For each case, print in one line the total number of clusters in the network. Then in the second line, print the numbers of people in the clusters in non-increasing order. The numbers must be separated by exactly one space, and there must be no extra space at the end of the line.

Sample Input:

8
3: 2 7 10
1: 4
2: 5 3
1: 4
1: 3
1: 4
4: 6 8 1 5
1: 4

Sample Output:

3
4 3 1

题目类型：并查集。
大概翻译：有n个人，每人喜欢k个活动，若两人喜欢的活动存在相同的一项则他们属于同一个社交网络，求一共形成了多少社交网络。
思路：先将getRoot()、Merge()函数写好，getRoot函数用于获取祖先节点，Merge函数用于压缩路径。
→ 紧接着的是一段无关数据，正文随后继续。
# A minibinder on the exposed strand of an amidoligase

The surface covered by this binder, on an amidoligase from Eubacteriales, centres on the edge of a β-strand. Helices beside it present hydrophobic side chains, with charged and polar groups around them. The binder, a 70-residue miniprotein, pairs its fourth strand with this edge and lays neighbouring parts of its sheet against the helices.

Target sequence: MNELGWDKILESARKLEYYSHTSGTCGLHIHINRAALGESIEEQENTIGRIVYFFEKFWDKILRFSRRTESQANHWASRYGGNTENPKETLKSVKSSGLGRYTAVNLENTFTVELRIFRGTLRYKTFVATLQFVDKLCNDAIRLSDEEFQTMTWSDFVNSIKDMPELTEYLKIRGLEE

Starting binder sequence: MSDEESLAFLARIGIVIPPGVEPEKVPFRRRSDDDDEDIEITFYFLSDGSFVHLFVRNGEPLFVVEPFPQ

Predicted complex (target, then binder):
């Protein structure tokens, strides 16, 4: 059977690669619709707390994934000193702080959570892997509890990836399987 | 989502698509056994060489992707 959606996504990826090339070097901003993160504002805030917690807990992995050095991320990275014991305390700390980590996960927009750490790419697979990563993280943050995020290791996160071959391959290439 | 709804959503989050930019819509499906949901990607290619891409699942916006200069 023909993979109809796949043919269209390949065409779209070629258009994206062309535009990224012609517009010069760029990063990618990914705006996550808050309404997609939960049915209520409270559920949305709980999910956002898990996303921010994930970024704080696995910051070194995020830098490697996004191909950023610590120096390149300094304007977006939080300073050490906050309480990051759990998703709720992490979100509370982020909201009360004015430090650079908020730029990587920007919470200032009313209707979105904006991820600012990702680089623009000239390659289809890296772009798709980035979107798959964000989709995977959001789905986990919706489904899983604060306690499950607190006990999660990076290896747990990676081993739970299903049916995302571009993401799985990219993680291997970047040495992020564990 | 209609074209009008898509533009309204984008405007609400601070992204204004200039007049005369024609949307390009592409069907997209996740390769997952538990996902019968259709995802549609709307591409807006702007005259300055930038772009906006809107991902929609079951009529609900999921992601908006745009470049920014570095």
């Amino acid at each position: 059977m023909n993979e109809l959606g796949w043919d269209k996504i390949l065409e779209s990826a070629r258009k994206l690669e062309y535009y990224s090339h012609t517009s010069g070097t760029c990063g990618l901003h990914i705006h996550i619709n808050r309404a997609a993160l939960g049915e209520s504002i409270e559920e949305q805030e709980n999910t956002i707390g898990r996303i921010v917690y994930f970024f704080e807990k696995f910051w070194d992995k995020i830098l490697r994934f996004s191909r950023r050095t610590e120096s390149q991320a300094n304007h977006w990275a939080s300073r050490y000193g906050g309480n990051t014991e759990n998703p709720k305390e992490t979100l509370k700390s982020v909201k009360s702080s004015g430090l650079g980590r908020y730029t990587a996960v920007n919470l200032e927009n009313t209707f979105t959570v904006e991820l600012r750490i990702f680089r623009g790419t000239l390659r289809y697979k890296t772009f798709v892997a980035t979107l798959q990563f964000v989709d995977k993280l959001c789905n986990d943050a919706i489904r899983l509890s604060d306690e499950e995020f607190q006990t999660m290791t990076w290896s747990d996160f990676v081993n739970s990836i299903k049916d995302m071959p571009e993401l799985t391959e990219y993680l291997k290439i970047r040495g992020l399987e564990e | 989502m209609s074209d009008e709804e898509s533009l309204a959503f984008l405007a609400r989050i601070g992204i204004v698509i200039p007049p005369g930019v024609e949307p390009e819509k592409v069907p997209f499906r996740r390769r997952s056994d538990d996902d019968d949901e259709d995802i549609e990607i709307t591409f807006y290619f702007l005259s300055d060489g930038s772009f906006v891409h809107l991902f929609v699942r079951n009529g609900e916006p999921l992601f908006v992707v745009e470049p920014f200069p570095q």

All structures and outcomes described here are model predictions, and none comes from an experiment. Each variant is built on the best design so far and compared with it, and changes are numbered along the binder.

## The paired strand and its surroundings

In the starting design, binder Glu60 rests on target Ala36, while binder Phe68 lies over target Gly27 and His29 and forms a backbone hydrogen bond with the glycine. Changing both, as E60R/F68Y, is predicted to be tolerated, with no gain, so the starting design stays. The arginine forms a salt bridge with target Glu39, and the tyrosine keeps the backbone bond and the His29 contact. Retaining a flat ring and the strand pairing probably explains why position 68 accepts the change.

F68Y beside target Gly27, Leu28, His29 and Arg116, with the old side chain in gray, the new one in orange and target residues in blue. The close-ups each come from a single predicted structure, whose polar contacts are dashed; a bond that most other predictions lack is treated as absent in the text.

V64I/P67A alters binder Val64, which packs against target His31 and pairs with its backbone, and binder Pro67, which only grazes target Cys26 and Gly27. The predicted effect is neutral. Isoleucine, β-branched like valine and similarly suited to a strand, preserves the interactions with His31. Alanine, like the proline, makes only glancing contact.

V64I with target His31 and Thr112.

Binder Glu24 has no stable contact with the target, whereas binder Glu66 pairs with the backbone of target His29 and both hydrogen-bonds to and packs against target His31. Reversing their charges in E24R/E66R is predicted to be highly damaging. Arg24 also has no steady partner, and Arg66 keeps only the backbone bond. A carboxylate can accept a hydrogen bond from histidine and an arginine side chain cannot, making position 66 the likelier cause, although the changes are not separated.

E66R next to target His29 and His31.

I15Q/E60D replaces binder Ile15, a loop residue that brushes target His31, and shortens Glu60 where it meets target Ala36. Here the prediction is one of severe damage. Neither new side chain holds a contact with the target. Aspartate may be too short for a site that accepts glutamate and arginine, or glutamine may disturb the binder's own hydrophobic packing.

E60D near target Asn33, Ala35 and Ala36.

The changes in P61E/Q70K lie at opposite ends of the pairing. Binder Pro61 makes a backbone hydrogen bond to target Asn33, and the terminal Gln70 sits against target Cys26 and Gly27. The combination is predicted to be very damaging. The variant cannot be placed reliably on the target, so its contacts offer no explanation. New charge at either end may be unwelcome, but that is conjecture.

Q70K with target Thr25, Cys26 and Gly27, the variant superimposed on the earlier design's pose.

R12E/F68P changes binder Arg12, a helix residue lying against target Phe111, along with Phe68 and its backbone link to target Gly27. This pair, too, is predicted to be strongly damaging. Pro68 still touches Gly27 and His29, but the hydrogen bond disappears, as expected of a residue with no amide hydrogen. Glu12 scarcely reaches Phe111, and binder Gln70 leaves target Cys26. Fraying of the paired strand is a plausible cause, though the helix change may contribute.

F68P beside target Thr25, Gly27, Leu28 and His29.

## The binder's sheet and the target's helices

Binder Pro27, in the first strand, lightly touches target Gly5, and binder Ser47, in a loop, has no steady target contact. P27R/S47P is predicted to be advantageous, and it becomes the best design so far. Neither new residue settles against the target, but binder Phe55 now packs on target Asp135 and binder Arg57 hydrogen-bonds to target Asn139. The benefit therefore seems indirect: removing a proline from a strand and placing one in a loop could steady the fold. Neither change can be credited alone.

在每次读如具体的喜好时都将先寻找所在树，进行并树；最后统计isRoot数组内不为0的个数即为一共多少棵树（isRoot内每个不为0的数即为每棵树所含的节点数即有多少个人在同一个社交网络），将isRoot排序输出。

源代码：

#include <iostream>
#include <algorithm>
#include <vector>
using namespace std;
vector<int> parent, isRoot; //父母数组、树的个数
int course[1010]; //course[t]表示任意⼀一个喜欢t活动的⼈人的编号；
int cmp(int a, int b) {return a > b;}
int getRoot(int x) { //得到祖先节点
    int a = x;
    while(x != parent[x])
        x = parent[x];
  //下面一段参考与柳婼的代码，用于优化时间，否则会有测试用例超时
    while(a != parent[a]) { 
        int z = a;
        a = parent[a];
        parent[z] = x;
    }
    return x;
}
void Merge(int a, int b) { //合并a， b所属的树
    int pa = getRoot(a);
    int pb = getRoot(b);
    if (pa != pb)   parent[pa] = pb; //将a树并到b树下面。
}
int main() {
    int n, k, t, cnt = 0;
    scanf("%d", &n); //n个人
    parent.resize(n + 1); //resize函数用于重置vector数组的大小
    isRoot.resize(n + 1);
    //在输入之前，每个节点都可以看成祖先是自己的节点
    for (int i = 1; i <= n; i++)    parent[i] = i; 
    for (int i = 1; i <= n; i++) {
        scanf("%d:", &k); //所喜欢的k个活动
        for (int j = 0; j < k; j++) {
            scanf("%d", &t); //具体活动
 //如果当前的课程t，之前并没有⼈人喜欢过，那么就course[t] = i，i为它自己的编号，表示i为喜欢course[t]的⼀个⼈的编号。
            if (course[t] == 0)    course[t] = i; 
            Merge(i, getRoot(course[t])); //得到合并后的树
        }
    }
   //统计树的个数，即为一共分为多少网络
    for (int i = 1; i <= n; i++)    isRoot[getRoot(i)]++;
    for(int i = 1; i <= n; i++)    if(isRoot[i] != 0) cnt++; 
    printf("%d\n", cnt);
    //对已经统计好的数据排序，sort函数属于algorithm库
    sort(isRoot.begin(), isRoot.end(), cmp);
    for(int i = 0; i < cnt; i++) {
        printf("%d", isRoot[i]);
        if(i != cnt - 1) printf(" ");
    }
    return 0;
}

（代码部份思路参照柳神写出，在这膜一下！）